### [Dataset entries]

= Beginning of Section =

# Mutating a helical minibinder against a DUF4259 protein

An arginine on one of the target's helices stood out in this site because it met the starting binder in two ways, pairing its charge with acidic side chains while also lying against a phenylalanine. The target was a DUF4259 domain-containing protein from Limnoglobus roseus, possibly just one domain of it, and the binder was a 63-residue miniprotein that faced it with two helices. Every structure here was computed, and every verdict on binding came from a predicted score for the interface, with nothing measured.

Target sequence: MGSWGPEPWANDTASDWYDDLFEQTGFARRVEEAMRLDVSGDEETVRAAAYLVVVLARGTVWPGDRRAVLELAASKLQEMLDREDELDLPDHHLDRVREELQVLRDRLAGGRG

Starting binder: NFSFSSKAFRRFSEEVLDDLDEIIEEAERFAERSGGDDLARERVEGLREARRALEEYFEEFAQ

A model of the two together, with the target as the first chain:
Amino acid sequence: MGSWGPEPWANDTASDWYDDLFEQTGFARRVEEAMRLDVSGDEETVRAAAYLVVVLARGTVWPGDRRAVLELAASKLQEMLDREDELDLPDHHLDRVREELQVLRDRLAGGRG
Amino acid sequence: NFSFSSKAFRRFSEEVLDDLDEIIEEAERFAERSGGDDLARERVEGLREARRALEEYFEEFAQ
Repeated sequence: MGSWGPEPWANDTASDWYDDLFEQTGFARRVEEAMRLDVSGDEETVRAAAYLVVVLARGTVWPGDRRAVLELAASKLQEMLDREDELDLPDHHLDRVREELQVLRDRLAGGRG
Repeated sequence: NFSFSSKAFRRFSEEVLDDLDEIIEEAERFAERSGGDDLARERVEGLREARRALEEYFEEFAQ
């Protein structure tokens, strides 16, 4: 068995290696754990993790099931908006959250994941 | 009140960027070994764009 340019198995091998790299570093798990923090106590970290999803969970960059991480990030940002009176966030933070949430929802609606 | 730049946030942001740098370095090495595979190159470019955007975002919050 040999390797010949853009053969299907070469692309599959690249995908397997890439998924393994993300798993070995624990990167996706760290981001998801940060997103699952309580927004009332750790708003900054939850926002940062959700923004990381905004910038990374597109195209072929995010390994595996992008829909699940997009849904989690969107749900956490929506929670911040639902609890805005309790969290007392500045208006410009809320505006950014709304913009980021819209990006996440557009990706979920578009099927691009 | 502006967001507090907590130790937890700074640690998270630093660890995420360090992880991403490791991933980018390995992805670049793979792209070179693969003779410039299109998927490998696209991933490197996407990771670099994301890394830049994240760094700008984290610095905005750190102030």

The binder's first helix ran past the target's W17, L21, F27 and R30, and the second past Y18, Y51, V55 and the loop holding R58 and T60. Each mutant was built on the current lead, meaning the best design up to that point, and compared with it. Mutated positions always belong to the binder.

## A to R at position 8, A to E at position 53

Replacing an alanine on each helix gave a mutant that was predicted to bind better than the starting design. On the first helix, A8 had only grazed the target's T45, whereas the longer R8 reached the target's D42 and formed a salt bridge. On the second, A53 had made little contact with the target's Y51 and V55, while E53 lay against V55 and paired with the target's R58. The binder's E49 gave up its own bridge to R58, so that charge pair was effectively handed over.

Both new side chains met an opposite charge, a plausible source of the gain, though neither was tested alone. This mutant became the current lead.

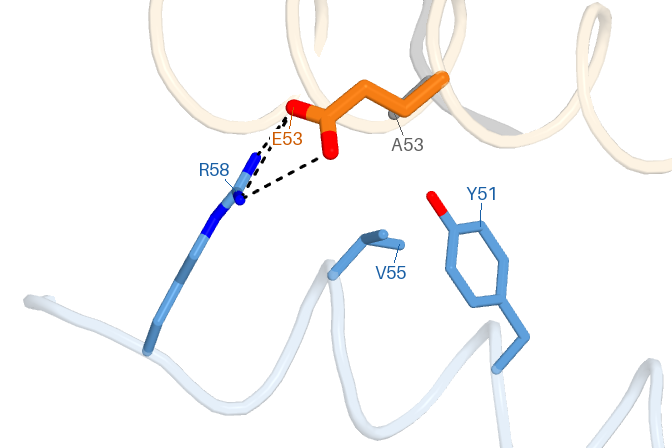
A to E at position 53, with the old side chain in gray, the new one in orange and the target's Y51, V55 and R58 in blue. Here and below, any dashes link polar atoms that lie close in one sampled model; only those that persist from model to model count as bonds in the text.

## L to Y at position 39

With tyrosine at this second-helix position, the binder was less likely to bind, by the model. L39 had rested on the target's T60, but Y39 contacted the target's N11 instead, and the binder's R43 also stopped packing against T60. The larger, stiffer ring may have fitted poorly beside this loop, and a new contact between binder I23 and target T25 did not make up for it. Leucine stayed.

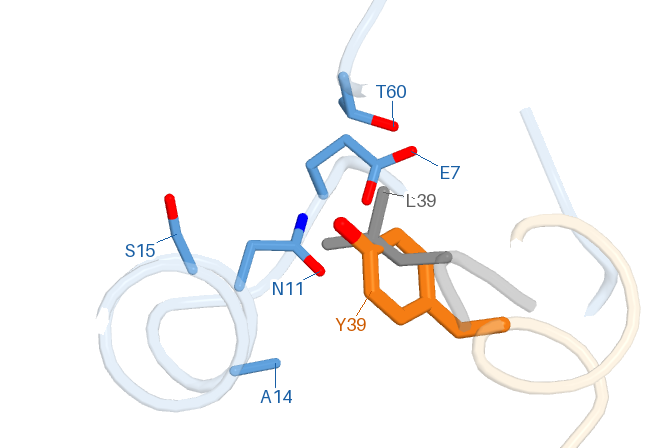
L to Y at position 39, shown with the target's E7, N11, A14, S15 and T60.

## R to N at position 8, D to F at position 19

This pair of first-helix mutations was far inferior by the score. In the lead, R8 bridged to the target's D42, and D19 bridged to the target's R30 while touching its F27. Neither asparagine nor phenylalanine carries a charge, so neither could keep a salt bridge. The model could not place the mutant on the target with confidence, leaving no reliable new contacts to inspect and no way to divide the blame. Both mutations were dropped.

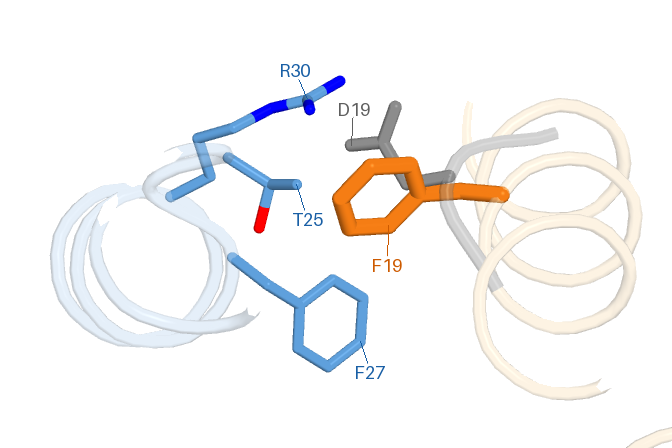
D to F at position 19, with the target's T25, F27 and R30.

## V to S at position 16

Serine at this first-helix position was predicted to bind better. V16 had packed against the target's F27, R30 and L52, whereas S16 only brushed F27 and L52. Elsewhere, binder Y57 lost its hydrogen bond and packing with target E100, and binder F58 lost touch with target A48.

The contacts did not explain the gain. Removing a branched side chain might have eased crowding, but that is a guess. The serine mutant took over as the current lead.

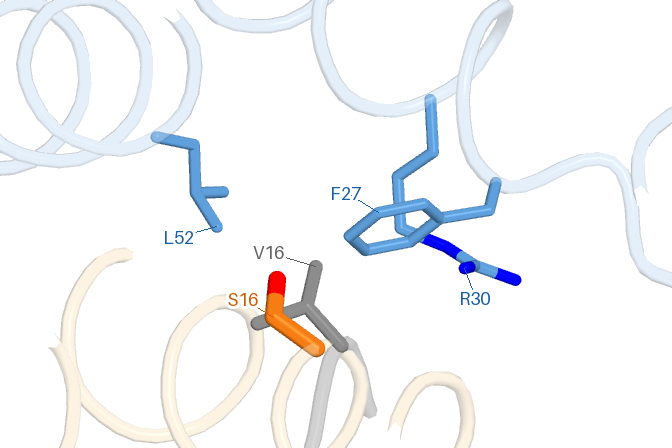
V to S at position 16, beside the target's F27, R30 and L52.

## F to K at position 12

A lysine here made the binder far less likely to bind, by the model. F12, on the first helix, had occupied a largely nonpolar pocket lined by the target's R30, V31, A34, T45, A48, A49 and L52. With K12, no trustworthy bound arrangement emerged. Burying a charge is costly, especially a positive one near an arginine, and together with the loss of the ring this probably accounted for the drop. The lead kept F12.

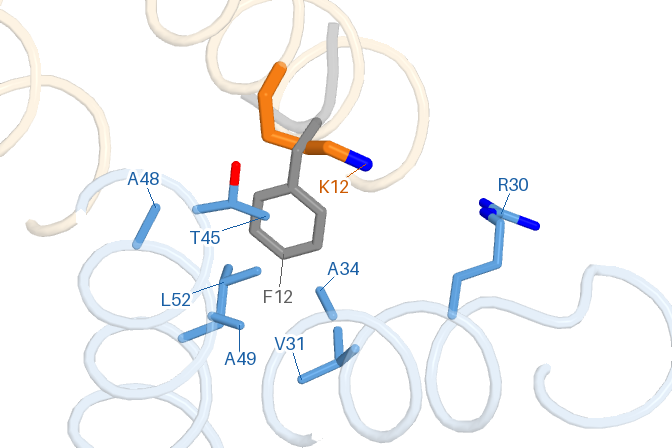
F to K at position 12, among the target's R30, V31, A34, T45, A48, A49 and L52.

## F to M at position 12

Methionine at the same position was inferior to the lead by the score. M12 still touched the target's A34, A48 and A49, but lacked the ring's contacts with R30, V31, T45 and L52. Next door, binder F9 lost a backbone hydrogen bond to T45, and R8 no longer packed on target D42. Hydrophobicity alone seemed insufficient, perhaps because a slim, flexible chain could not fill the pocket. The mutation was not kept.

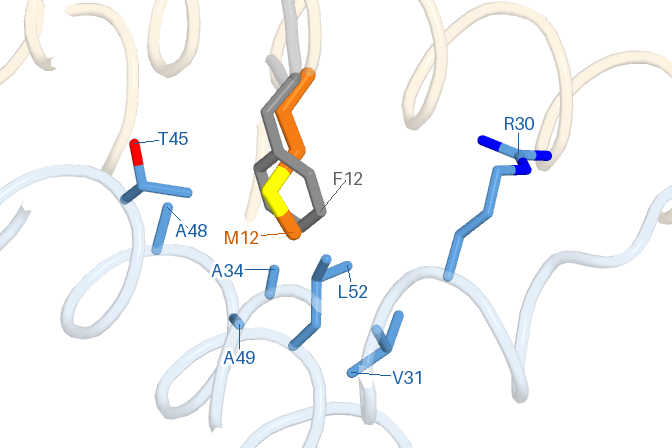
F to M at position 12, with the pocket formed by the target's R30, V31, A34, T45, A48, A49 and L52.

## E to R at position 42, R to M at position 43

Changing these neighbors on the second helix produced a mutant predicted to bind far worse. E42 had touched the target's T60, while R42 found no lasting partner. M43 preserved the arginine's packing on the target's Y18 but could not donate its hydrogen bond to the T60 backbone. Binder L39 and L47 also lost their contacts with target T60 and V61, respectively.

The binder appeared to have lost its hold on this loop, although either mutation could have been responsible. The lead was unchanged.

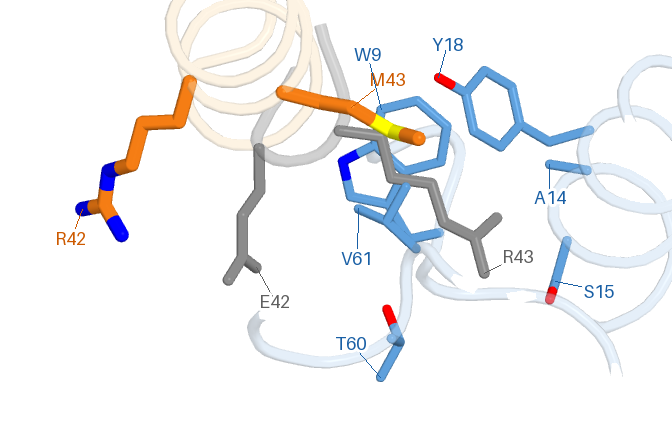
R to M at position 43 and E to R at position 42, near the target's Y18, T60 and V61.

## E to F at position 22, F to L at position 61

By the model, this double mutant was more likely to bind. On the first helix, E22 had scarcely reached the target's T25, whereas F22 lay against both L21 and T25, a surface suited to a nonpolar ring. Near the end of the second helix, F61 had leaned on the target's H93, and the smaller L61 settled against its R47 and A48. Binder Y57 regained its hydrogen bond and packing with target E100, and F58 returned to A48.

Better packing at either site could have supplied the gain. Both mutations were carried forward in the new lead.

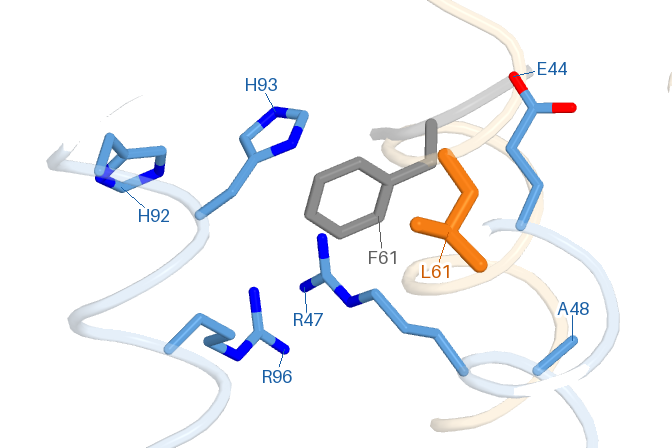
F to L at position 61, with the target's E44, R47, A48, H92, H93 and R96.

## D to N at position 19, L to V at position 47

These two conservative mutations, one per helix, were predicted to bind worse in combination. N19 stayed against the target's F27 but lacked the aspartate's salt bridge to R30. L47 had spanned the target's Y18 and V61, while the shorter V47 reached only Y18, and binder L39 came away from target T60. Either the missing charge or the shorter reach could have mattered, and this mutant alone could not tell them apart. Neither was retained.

= End of Section =

### [AIM OF THE TASK]
What's needed is every record restated exactly, pictures excluded.

### [OUTPUT OF THE TASK]
# Mutating a helical minibinder against a DUF4259 protein

An arginine on one of the target's helices stood out in this site because it met the starting binder in two ways, pairing its charge with acidic side chains while also lying against a phenylalanine. The target was a DUF4259 domain-containing protein from Limnoglobus roseus, possibly just one domain of it, and the binder was a 63-residue miniprotein that faced it with two helices. Every structure here was computed, and every verdict on binding came from a predicted score for the interface, with nothing measured.

Target sequence: MGSWGPEPWANDTASDWYDDLFEQTGFARRVEEAMRLDVSGDEETVRAAAYLVVVLARGTVWPGDRRAVLELAASKLQEMLDREDELDLPDHHLDRVREELQVLRDRLAGGRG

Starting binder: NFSFSSKAFRRFSEEVLDDLDEIIEEAERFAERSGGDDLARERVEGLREARRALEEYFEEFAQ

A model of the two together, with the target as the first chain:
Amino acid sequence: MGSWGPEPWANDTASDWYDDLFEQTGFARRVEEAMRLDVSGDEETVRAAAYLVVVLARGTVWPGDRRAVLELAASKLQEMLDREDELDLPDHHLDRVREELQVLRDRLAGGRG
Amino acid sequence: NFSFSSKAFRRFSEEVLDDLDEIIEEAERFAERSGGDDLARERVEGLREARRALEEYFEEFAQ
Repeated sequence: MGSWGPEPWANDTASDWYDDLFEQTGFARRVEEAMRLDVSGDEETVRAAAYLVVVLARGTVWPGDRRAVLELAASKLQEMLDREDELDLPDHHLDRVREELQVLRDRLAGGRG
Repeated sequence: NFSFSSKAFRRFSEEVLDDLDEIIEEAERFAERSGGDDLARERVEGLREARRALEEYFEEFAQ
């Protein structure tokens, strides 16, 4: 068995290696754990993790099931908006959250994941 | 009140960027070994764009 340019198995091998790299570093798990923090106590970290999803969970960059991480990030940002009176966030933070949430929802609606 | 730049946030942001740098370095090495595979190159470019955007975002919050 040999390797010949853009053969299907070469692309599959690249995908397997890439998924393994993300798993070995624990990167996706760290981001998801940060997103699952309580927004009332750790708003900054939850926002940062959700923004990381905004910038990374597109195209072929995010390994595996992008829909699940997009849904989690969107749900956490929506929670911040639902609890805005309790969290007392500045208006410009809320505006950014709304913009980021819209990006996440557009990706979920578009099927691009 | 502006967001507090907590130790937890700074640690998270630093660890995420360090992880991403490791991933980018390995992805670049793979792209070179693969003779410039299109998927490998696209991933490197996407990771670099994301890394830049994240760094700008984290610095905005750190102030």

The binder's first helix ran past the target's W17, L21, F27 and R30, and the second past Y18, Y51, V55 and the loop holding R58 and T60. Each mutant was built on the current lead, meaning the best design up to that point, and compared with it. Mutated positions always belong to the binder.

## A to R at position 8, A to E at position 53

Replacing an alanine on each helix gave a mutant that was predicted to bind better than the starting design. On the first helix, A8 had only grazed the target's T45, whereas the longer R8 reached the target's D42 and formed a salt bridge. On the second, A53 had made little contact with the target's Y51 and V55, while E53 lay against V55 and paired with the target's R58. The binder's E49 gave up its own bridge to R58, so that charge pair was effectively handed over.

Both new side chains met an opposite charge, a plausible source of the gain, though neither was tested alone. This mutant became the current lead.

A to E at position 53, with the old side chain in gray, the new one in orange and the target's Y51, V55 and R58 in blue. Here and below, any dashes link polar atoms that lie close in one sampled model; only those that persist from model to model count as bonds in the text.

## L to Y at position 39

With tyrosine at this second-helix position, the binder was less likely to bind, by the model. L39 had rested on the target's T60, but Y39 contacted the target's N11 instead, and the binder's R43 also stopped packing against T60. The larger, stiffer ring may have fitted poorly beside this loop, and a new contact between binder I23 and target T25 did not make up for it. Leucine stayed.

L to Y at position 39, shown with the target's E7, N11, A14, S15 and T60.

## R to N at position 8, D to F at position 19

This pair of first-helix mutations was far inferior by the score. In the lead, R8 bridged to the target's D42, and D19 bridged to the target's R30 while touching its F27. Neither asparagine nor phenylalanine carries a charge, so neither could keep a salt bridge. The model could not place the mutant on the target with confidence, leaving no reliable new contacts to inspect and no way to divide the blame. Both mutations were dropped.

D to F at position 19, with the target's T25, F27 and R30.

## V to S at position 16

Serine at this first-helix position was predicted to bind better. V16 had packed against the target's F27, R30 and L52, whereas S16 only brushed F27 and L52. Elsewhere, binder Y57 lost its hydrogen bond and packing with target E100, and binder F58 lost touch with target A48.

The contacts did not explain the gain. Removing a branched side chain might have eased crowding, but that is a guess. The serine mutant took over as the current lead.

V to S at position 16, beside the target's F27, R30 and L52.

## F to K at position 12

A lysine here made the binder far less likely to bind, by the model. F12, on the first helix, had occupied a largely nonpolar pocket lined by the target's R30, V31, A34, T45, A48, A49 and L52. With K12, no trustworthy bound arrangement emerged. Burying a charge is costly, especially a positive one near an arginine, and together with the loss of the ring this probably accounted for the drop. The lead kept F12.

F to K at position 12, among the target's R30, V31, A34, T45, A48, A49 and L52.

## F to M at position 12

Methionine at the same position was inferior to the lead by the score. M12 still touched the target's A34, A48 and A49, but lacked the ring's contacts with R30, V31, T45 and L52. Next door, binder F9 lost a backbone hydrogen bond to T45, and R8 no longer packed on target D42. Hydrophobicity alone seemed insufficient, perhaps because a slim, flexible chain could not fill the pocket. The mutation was not kept.

F to M at position 12, with the pocket formed by the target's R30, V31, A34, T45, A48, A49 and L52.

## E to R at position 42, R to M at position 43

Changing these neighbors on the second helix produced a mutant predicted to bind far worse. E42 had touched the target's T60, while R42 found no lasting partner. M43 preserved the arginine's packing on the target's Y18 but could not donate its hydrogen bond to the T60 backbone. Binder L39 and L47 also lost their contacts with target T60 and V61, respectively.

The binder appeared to have lost its hold on this loop, although either mutation could have been responsible. The lead was unchanged.

R to M at position 43 and E to R at position 42, near the target's Y18, T60 and V61.

## E to F at position 22, F to L at position 61

By the model, this double mutant was more likely to bind. On the first helix, E22 had scarcely reached the target's T25, whereas F22 lay against both L21 and T25, a surface suited to a nonpolar ring. Near the end of the second helix, F61 had leaned on the target's H93, and the smaller L61 settled against its R47 and A48. Binder Y57 regained its hydrogen bond and packing with target E100, and F58 returned to A48.

Better packing at either site could have supplied the gain. Both mutations were carried forward in the new lead.

F to L at position 61, with the target's E44, R47, A48, H92, H93 and R96.

## D to N at position 19, L to V at position 47

These two conservative mutations, one per helix, were predicted to bind worse in combination. N19 stayed against the target's F27 but lacked the aspartate's salt bridge to R30. L47 had spanned the target's Y18 and V61, while the shorter V47 reached only Y18, and binder L39 came away from target T60. Either the missing charge or the shorter reach could have mattered, and this mutant alone could not tell them apart. Neither was retained.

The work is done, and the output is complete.